The Clash famously sang, “Should I stay or should I go now?”. In light of the Supreme Court’s Article 50 judgment and the subsequent news coverage, one might wonder if that applies to Brexit and should be “Will we stay or will we leave now?”. As the saying goes, only time will tell and, in the meantime, we should look at other events in January.

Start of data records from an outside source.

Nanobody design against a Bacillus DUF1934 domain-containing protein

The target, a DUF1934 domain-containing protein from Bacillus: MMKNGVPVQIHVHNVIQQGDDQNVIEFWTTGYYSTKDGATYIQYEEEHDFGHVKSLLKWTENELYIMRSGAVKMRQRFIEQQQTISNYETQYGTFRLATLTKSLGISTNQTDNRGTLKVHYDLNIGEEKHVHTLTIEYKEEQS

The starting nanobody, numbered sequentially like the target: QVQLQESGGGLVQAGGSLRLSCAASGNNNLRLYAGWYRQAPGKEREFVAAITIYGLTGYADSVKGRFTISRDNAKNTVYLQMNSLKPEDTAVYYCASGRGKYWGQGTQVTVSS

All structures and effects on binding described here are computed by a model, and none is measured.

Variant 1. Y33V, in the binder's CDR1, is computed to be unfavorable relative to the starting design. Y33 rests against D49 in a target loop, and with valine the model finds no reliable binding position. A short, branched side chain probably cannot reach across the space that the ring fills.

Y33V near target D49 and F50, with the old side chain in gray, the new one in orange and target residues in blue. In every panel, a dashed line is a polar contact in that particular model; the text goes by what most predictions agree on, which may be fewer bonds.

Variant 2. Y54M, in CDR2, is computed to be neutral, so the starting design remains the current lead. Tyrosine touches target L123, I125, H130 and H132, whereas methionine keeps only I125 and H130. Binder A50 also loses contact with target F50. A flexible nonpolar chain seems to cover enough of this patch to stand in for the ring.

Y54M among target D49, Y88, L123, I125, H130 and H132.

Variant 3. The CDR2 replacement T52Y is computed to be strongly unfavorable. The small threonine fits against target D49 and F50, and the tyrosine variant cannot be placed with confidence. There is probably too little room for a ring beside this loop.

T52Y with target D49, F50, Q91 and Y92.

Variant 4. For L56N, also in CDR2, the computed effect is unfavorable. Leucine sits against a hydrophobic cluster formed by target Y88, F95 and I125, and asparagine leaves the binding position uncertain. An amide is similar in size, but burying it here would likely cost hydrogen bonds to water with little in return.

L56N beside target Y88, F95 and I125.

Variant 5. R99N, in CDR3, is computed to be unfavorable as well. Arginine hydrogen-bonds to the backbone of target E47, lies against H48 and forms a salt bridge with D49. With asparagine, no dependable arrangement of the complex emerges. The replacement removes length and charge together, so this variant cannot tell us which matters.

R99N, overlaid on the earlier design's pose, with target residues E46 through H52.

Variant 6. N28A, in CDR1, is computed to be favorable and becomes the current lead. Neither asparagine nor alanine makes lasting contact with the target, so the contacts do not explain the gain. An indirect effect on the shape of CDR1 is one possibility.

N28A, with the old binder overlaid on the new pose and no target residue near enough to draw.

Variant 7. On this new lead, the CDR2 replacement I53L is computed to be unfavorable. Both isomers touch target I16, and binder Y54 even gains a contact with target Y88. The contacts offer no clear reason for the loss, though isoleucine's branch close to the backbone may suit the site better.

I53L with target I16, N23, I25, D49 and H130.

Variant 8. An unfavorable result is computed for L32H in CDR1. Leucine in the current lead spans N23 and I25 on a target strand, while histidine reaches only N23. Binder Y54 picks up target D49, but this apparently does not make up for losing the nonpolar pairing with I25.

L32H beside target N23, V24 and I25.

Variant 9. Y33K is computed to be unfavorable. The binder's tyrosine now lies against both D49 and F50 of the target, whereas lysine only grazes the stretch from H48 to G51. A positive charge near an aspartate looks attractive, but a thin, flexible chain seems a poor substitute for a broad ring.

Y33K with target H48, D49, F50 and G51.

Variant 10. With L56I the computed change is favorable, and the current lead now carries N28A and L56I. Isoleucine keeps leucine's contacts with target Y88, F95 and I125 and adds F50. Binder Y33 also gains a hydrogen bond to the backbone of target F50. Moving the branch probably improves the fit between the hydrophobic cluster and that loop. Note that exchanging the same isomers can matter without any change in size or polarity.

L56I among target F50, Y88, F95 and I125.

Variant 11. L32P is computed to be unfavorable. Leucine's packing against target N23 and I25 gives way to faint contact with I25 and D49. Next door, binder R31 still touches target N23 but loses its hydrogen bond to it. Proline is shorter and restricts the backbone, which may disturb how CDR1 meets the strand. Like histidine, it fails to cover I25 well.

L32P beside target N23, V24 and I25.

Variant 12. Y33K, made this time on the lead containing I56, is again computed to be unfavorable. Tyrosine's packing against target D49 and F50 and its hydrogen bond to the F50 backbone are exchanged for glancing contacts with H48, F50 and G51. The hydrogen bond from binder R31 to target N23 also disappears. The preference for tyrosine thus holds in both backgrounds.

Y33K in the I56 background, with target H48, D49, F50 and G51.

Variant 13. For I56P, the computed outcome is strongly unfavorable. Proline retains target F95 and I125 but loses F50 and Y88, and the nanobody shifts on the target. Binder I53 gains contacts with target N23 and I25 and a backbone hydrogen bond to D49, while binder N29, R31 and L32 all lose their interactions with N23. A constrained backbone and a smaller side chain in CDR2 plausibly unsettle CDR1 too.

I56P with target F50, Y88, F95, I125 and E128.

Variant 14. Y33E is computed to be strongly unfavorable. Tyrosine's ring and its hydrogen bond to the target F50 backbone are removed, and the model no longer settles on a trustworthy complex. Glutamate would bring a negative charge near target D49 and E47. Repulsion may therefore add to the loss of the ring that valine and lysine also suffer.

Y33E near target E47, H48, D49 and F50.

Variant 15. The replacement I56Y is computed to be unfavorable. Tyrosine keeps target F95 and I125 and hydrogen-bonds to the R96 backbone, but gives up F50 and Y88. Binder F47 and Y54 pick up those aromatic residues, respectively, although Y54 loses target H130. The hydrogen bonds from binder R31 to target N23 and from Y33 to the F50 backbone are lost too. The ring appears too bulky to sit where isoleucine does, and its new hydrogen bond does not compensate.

We started the month by telling you what to expect in 2017 (as did Jonathan Cope) and ended the month highlighting the changes to our note on payment under the Construction Act 1996. In the middle, we published a note on the key changes to the JCT Intermediate Building Contract 2016 (IC 2016), our schedule of amendments to the IC 2016 and told you we’d updated our pre-construction services agreement (PCSA) so that it is suitable for use with the JCT Design and Build Contract, 2016 edition. We don’t know when the rest of the JCT 2016 will be published, but we know new ACE professional appointments have been.
The courts got off to a flying start in 2017, with several interesting judgments:
- In adjudication, O’Farrell J decided that the second adjudicator was not asked to decide the same dispute as the first adjudicator (which Jonathan Cope discussed) and an employer had served the payment and pay less notices late, which meant the adjudicator’s decision was enforced. Coulson J also looked at a novel point under Schedule B1 to the Insolvency Act 1986 (which Crispin Winser highlighted).
- On payment, Alexander Nissen QC explained the requirements for a valid pay less notice, which Jonathan Cope considered. (BEIS also published its guidance to reporting on payment practices and performance.)
- Causation was under fire in a professional negligence claim. Matt Molloy discussed its similarities to Cluedo and Michael Mendelblat referred to the Sherlock Holmes causation test.
- The Court of Appeal looked at the meaning of “as soon as possible” in an insurance policy and also the test for implied terms.
- Elsewhere, a contractor was not in breach of its duty of care in relation to a collapsed tunnel, Fraser J awarded damages for a failure to award a contract to the most economically advantageous offer, Coulson J granted declarations that all financial claims fell within a liability cap and the Commercial Court held that on demand guarantees are not subject to the doctrine of strict compliance.
On the comment front, John Hughes-D’Aeth looked at alliancing using NEC3, Matt Molloy considered the end of a Caribbean dream in Harlequin v Wilkins Kennedy, Elizabeth Repper provided a mediation case law update, Elizabeth Stonebank discussed guaranteed maximum price contracts, Iain Murdoch referred to a conference on expert evidence, and Edward Davies considered ethical policies.